The final UK Government guidance on failure to prevent fraud has now been published Economic Crime and Corporate Transparency Act 2023: Guidance to organisations on the offence of failure to prevent fraud (accessible version) - GOV.UK

This guidance offers organisations crucial advice on the corporate criminal offence of failing to prevent fraud, which will take effect on Sept. 1, 2025. This timeline provides companies with the opportunity to implement the necessary measures. 

Fraud accounts for 40% of all crime in England and Wales1, making it the most prevalent type of crime in the UK, these new measures are part of a broader government initiative to reduce fraud and protect potential victims.

Introduction to the Guidance

With the enactment of the Economic Crime and Corporate Transparency Act (ECCTA) in October 2023, the UK has fortified its stance against corporate fraud. A key element of this legislation is the Failure to Prevent Fraud (FTPF) offence, which applies to organisations that fail to prevent their associated persons from committing fraud offences that benefit the organisation. This accountability requires businesses to bolster their internal controls and proactively tackle fraud risks.

These principles are intended to be adaptable and outcome-focussed, accommodating a wide range of situations that organisations may encounter and ultimately, the measures to prevent fraud should be proportionate to the level of risk involved. 

The ECCTA predominantly targets large organisations, defined as those meeting at least two of the following criteria: 

  • Employing over 250 people
  • Generating more than £36 million in turnover
  • Possessing over £18 million in total assets

Nonetheless, smaller businesses are encouraged to adopt these practices as a proactive safeguard in anticipation of growth or possible expansion of the legislation. If the relevant criteria are met, the offence has the potential to extend across the UK and under specific circumstances, has extra-jurisdictional reach.

The guidance echoes previous advice on managing bribery and corruption risks, emphasising leadership commitment, risk assessments, proportionate procedures including due diligence, and continuous monitoring. However, recurring fraud incidents suggest that lessons learned from past cases are not leading to the full implementation of new processes. 

This article will examine the guidance and recommendations, their implications for businesses, and past failures to highlight areas needing improvement to drive meaningful change.
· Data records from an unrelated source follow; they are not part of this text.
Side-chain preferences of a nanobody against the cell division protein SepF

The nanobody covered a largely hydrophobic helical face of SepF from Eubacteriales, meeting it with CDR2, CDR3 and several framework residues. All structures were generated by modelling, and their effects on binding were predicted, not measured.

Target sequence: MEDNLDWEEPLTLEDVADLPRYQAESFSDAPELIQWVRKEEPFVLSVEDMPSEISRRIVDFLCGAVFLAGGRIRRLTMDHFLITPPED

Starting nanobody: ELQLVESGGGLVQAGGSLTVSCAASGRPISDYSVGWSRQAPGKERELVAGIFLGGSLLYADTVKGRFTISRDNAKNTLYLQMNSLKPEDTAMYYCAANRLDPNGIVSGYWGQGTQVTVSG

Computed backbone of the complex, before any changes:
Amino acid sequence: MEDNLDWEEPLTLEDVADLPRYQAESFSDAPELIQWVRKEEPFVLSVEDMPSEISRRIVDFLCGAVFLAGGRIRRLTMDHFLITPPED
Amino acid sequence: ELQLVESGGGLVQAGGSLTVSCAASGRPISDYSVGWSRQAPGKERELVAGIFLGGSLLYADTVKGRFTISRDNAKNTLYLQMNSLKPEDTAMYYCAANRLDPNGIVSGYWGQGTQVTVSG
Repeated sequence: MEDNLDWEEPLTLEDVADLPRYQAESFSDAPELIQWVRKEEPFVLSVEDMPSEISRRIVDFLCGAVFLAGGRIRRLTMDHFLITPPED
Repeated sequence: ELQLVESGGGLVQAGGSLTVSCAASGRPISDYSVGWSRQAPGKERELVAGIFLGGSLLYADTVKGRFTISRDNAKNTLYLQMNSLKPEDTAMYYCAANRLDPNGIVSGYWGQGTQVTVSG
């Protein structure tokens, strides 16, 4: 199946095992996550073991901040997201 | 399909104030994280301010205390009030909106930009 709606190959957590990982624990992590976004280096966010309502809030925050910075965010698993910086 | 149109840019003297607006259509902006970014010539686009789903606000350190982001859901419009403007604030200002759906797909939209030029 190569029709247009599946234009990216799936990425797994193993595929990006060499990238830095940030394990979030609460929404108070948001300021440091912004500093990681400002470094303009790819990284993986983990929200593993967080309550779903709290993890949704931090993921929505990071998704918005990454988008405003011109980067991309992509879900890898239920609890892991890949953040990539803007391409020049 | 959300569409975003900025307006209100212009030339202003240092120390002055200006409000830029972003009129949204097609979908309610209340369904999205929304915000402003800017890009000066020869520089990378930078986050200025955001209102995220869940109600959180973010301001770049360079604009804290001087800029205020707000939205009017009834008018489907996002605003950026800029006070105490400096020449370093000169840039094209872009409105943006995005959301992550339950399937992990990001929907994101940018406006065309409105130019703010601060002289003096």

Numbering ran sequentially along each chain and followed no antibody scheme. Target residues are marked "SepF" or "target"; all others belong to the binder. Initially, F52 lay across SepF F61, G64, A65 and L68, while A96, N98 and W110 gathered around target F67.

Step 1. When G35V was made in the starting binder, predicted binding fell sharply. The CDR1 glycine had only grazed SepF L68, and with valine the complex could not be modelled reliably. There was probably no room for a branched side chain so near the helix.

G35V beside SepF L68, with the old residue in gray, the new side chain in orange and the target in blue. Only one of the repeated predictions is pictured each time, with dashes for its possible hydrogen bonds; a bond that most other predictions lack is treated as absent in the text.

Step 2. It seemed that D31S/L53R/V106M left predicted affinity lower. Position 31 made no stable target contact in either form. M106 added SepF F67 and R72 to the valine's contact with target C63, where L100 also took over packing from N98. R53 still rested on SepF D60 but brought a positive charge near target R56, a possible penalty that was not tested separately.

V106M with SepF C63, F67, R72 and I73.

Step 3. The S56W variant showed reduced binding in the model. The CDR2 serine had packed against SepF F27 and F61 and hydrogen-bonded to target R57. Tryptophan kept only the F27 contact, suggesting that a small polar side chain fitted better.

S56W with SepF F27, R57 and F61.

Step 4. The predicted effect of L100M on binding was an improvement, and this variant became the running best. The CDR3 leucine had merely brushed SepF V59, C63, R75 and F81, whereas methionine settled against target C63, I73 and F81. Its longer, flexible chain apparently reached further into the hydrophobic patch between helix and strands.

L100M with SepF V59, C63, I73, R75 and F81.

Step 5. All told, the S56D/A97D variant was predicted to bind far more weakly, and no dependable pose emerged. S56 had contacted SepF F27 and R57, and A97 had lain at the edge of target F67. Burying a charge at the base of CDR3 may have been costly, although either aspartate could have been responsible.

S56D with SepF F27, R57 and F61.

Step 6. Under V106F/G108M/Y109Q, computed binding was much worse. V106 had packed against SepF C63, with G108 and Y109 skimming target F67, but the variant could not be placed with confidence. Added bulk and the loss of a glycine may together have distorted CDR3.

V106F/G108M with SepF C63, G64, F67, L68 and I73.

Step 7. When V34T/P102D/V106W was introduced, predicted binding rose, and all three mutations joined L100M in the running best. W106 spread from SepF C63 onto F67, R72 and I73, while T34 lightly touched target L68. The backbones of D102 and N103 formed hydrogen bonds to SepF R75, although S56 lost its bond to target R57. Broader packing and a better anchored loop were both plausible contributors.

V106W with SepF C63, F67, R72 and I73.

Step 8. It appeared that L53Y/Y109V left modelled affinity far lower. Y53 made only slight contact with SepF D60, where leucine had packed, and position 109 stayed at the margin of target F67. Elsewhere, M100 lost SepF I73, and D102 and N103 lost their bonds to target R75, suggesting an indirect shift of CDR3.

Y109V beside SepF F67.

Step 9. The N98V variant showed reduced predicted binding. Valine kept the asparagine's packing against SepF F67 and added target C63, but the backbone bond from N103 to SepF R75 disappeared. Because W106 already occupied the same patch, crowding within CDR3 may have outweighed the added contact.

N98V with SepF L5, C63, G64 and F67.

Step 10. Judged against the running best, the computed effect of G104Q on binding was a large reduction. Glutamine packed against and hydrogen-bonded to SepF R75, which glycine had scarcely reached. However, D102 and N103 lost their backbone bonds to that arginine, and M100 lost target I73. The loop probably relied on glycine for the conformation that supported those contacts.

To this end, the guidance calls for relevant organisations to embed the following six principles in their fraud prevention frameworks:

  • Top-level commitment
  • Risk assessment
  • Proportionate risk-based prevention procedures
  • Due diligence
  • Communication (including training)
  • Monitoring and review

Below are our key takeaways from the guidance with respect to these principles, as well as our suggested considerations for organisations in navigating compliance with this new offence.

Corporate Culture and Fraud

The guidance highlights the necessity for “leading by example and fostering an open culture” where employees feel empowered to identify and challenge misconduct.
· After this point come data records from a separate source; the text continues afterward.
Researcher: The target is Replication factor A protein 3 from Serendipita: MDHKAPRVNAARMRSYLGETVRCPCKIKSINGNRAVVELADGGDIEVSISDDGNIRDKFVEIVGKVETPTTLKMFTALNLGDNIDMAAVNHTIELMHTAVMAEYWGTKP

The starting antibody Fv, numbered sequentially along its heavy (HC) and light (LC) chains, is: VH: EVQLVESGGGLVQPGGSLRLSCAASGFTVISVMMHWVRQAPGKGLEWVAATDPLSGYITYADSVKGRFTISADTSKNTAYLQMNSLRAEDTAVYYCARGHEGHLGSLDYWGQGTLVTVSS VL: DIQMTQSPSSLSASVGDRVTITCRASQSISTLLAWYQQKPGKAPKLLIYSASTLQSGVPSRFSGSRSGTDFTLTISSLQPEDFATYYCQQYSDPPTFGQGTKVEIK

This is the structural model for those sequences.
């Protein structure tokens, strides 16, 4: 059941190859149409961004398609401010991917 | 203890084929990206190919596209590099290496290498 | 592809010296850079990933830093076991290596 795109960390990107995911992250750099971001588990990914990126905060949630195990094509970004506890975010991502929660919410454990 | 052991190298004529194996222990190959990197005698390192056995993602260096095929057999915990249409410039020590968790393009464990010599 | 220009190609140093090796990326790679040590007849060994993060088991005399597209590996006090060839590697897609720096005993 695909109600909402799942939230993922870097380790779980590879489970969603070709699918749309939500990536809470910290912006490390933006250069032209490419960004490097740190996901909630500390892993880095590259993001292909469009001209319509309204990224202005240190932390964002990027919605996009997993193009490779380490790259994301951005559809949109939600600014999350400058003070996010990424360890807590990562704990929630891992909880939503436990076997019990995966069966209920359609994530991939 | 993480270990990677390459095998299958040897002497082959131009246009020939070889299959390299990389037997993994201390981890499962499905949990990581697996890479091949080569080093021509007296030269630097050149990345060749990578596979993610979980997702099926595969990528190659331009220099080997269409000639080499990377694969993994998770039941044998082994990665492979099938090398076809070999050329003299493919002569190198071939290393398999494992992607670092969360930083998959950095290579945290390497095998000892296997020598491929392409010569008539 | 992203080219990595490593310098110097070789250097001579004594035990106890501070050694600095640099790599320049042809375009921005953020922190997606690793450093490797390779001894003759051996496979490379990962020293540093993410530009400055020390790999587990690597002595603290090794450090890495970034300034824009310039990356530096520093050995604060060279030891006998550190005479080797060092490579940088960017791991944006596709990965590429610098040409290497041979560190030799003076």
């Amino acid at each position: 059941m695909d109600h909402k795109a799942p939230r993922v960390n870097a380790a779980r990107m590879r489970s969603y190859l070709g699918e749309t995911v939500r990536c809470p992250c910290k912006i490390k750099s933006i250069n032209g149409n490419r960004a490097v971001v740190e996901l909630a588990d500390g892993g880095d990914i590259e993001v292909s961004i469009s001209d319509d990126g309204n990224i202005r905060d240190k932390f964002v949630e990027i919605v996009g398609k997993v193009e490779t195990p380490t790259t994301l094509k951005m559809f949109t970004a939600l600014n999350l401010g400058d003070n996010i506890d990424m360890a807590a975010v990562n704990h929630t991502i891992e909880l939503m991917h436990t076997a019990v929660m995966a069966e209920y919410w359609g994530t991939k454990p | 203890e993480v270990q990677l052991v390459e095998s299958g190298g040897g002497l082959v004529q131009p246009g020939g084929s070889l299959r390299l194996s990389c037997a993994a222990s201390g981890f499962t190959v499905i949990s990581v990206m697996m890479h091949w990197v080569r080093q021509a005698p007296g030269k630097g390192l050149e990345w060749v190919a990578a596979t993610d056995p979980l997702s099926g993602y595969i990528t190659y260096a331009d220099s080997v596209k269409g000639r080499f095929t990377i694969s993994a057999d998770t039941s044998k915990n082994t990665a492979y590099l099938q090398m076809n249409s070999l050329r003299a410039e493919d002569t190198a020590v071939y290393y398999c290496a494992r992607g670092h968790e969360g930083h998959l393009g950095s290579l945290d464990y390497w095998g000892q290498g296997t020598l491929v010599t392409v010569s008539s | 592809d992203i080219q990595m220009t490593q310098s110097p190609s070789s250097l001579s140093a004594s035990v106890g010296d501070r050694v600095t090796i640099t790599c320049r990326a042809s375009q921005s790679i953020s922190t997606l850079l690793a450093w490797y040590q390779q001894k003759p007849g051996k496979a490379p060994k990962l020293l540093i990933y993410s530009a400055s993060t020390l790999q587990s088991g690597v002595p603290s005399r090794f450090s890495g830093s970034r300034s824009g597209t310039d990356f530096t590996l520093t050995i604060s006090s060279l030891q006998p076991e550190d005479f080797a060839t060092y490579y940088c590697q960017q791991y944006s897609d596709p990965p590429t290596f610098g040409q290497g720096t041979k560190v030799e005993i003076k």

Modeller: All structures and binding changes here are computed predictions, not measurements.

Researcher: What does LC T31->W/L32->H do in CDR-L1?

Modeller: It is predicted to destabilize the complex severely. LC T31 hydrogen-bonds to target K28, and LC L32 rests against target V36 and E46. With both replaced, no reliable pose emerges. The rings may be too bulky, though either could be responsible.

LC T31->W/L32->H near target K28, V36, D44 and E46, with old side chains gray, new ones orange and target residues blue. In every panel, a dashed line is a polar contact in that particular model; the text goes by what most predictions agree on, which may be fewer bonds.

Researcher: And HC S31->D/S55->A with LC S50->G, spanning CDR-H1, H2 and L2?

Indeed, the Association of Certified Fraud Examiners' 2024 Report to the Nations reveals that 43% of fraud cases were discovered through tips2 — three times more than the next most common detection method, clearly showing how crucial culture is to preventing and detecting fraud.
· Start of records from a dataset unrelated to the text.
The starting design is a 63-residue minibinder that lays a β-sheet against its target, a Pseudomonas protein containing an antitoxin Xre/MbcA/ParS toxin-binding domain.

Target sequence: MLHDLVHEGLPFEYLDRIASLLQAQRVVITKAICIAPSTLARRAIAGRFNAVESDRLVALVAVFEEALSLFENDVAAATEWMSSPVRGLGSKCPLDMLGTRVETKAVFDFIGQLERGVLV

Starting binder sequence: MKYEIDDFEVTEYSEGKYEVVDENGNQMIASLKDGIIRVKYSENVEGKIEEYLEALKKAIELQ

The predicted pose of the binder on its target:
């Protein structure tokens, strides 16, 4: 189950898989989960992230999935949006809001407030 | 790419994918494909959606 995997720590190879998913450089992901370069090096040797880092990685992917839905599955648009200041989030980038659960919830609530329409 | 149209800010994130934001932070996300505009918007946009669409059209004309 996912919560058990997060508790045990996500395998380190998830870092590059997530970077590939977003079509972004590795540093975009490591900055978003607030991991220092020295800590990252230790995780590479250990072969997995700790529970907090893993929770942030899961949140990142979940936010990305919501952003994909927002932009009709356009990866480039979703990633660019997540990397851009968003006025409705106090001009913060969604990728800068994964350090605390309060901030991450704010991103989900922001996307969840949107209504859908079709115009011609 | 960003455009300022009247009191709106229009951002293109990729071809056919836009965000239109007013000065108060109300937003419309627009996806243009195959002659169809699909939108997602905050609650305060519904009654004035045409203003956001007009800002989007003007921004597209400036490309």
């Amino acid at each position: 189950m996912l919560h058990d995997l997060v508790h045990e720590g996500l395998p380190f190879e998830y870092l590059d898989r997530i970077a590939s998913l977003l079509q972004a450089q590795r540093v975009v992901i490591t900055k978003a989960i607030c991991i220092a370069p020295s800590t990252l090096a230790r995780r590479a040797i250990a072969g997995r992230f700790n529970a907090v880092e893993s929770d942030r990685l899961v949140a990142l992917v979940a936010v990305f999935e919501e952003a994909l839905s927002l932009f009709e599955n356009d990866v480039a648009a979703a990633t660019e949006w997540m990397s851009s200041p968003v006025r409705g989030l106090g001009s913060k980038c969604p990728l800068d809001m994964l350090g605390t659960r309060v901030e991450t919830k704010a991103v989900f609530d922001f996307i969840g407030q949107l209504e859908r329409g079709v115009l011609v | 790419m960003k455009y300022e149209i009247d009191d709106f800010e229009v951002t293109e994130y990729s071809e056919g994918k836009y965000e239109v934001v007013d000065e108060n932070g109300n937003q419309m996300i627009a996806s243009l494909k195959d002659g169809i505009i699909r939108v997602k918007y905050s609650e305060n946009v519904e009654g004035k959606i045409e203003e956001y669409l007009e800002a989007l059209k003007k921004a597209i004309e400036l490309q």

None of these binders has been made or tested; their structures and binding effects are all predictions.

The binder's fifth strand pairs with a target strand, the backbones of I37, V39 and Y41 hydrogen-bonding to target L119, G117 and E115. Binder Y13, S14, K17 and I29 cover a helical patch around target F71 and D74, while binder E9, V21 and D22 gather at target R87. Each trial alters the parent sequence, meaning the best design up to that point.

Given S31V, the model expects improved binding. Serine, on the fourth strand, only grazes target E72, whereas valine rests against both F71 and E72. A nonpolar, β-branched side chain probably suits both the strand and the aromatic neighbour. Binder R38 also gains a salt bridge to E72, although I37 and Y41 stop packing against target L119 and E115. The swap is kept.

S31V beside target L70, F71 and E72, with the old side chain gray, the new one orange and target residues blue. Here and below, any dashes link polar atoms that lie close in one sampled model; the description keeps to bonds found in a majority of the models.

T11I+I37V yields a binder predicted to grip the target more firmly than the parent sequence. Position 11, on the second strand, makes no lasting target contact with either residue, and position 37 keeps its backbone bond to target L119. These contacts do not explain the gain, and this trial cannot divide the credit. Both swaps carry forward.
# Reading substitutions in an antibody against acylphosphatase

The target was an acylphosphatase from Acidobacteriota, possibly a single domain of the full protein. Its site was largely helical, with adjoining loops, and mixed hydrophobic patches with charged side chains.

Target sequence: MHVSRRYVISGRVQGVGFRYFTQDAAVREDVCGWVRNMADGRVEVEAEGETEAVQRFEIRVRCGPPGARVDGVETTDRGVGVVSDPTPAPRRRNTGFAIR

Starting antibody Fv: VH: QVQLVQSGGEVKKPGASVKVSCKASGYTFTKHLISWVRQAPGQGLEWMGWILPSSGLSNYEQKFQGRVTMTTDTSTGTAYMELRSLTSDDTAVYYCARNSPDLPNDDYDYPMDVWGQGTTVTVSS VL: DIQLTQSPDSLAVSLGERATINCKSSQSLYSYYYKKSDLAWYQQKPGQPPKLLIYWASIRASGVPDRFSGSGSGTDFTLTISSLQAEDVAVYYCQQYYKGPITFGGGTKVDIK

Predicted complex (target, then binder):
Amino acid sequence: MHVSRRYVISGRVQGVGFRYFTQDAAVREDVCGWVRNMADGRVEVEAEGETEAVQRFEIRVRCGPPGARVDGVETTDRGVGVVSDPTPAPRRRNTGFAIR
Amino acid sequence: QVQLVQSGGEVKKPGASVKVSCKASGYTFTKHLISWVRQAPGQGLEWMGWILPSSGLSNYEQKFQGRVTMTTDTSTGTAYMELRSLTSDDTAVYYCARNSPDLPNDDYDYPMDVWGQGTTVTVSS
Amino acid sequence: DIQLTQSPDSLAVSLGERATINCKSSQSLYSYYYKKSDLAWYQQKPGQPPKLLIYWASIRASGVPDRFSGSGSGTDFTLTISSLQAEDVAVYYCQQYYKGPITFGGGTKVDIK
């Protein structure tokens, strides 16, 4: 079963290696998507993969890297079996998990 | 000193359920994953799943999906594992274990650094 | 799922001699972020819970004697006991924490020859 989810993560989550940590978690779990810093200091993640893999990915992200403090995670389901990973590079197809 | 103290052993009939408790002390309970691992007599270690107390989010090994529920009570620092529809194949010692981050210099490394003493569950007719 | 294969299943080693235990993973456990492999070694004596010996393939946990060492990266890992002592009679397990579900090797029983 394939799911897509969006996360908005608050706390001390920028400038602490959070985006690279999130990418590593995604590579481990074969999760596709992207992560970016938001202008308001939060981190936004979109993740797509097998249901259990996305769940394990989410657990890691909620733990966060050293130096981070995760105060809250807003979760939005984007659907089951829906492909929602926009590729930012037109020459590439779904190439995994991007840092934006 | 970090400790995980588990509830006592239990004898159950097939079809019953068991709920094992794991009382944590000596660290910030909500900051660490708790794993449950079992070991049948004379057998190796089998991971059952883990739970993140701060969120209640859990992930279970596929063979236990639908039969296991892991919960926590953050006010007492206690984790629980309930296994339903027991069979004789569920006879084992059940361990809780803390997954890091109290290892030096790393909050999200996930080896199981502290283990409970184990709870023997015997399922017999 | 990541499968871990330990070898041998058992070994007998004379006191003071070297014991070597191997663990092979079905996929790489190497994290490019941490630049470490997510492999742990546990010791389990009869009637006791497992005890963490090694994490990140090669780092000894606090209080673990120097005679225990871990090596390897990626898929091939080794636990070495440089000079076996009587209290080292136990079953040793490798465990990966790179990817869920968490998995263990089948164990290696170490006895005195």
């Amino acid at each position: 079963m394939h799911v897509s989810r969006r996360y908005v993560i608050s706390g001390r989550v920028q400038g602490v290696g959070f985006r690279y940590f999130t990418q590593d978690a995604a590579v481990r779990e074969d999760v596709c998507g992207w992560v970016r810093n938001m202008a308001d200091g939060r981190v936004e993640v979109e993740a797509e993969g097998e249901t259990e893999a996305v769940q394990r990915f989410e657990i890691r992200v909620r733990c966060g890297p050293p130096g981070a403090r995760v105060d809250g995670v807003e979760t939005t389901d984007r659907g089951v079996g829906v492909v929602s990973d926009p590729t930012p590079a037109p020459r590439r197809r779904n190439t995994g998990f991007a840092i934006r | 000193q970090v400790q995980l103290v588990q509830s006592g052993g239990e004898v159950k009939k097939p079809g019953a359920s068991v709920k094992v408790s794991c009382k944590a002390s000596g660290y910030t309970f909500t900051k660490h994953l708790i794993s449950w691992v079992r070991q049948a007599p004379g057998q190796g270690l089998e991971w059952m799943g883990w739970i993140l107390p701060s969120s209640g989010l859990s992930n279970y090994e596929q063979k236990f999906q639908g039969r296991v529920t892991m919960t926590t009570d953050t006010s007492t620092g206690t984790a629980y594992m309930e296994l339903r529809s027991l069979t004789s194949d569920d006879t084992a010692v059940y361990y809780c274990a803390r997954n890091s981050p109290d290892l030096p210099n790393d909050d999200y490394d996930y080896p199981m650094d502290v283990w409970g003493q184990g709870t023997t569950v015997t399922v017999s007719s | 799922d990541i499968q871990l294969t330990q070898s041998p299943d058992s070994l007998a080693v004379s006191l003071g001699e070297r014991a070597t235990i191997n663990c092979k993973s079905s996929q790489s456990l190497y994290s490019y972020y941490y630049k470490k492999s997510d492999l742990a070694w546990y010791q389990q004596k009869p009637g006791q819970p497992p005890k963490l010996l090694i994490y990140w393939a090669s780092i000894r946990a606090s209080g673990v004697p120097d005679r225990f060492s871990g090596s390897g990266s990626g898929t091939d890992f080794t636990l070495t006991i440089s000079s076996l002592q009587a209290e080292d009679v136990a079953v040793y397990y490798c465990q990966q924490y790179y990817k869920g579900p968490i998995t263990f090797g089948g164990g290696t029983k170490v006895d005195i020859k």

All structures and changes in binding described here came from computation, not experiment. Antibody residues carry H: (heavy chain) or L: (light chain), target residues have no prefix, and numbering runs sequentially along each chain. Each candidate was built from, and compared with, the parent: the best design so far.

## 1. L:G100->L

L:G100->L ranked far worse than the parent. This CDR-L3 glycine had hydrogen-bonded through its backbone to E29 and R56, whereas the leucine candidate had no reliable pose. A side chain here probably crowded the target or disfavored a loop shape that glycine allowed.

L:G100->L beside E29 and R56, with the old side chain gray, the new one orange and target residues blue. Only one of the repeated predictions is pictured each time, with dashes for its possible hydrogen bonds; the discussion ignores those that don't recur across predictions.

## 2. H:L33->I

Yet, wrongdoing often goes unchecked, especially if driven by senior colleagues or ingrained in the organisational fabric. A notable example is Tesco Plc, which, in 2017, entered into a Deferred Prosecution Agreement after overstating profits in 2014. The Serious Fraud Office’s Statement of Facts3 highlighted that Tesco’s financial targets pressured employees to manipulate results to meet budgets, misleading the stock market. Such environments, where performance incentives encourage misreporting, emphasise the need for open channels for employees to raise concerns. If senior executives permit unethical practices, opportunities to challenge such behaviour become limited or discouraged.

Governance Shortcomings

Within the same top-level commitment principle, the guidance specifically calls for "clear governance across the organisation" in respect of their fraud prevention framework.

Fraudulent activities often aim to present a more favourable financial position to attract investment and allay viability concerns. Shareholder pressure for continuous financial growth can create a climate where unethical practices are not only encouraged but deemed necessary to meet targets.

Mitigating these risks can involve appointing non-executive directors to ensure decisions align with stakeholder interests. However, governance failures occur when boards lack active oversight and fail to challenge senior executives. This issue was evident in the Steinhoff scandal, where profits were overstated over eight years by fictitious contracts, exemplifying governance breakdowns occurring at companies with dominant CEOs and uninformed boards.4 Similarly, Toshiba’s accounting scandal involved profit overstatements driven by target pressure, with issues unchallenged due to “silent shareholders” and a lack of fresh perspectives.5

Top-level commitment is crucial, extending to business leaders, boards, and oversight committees.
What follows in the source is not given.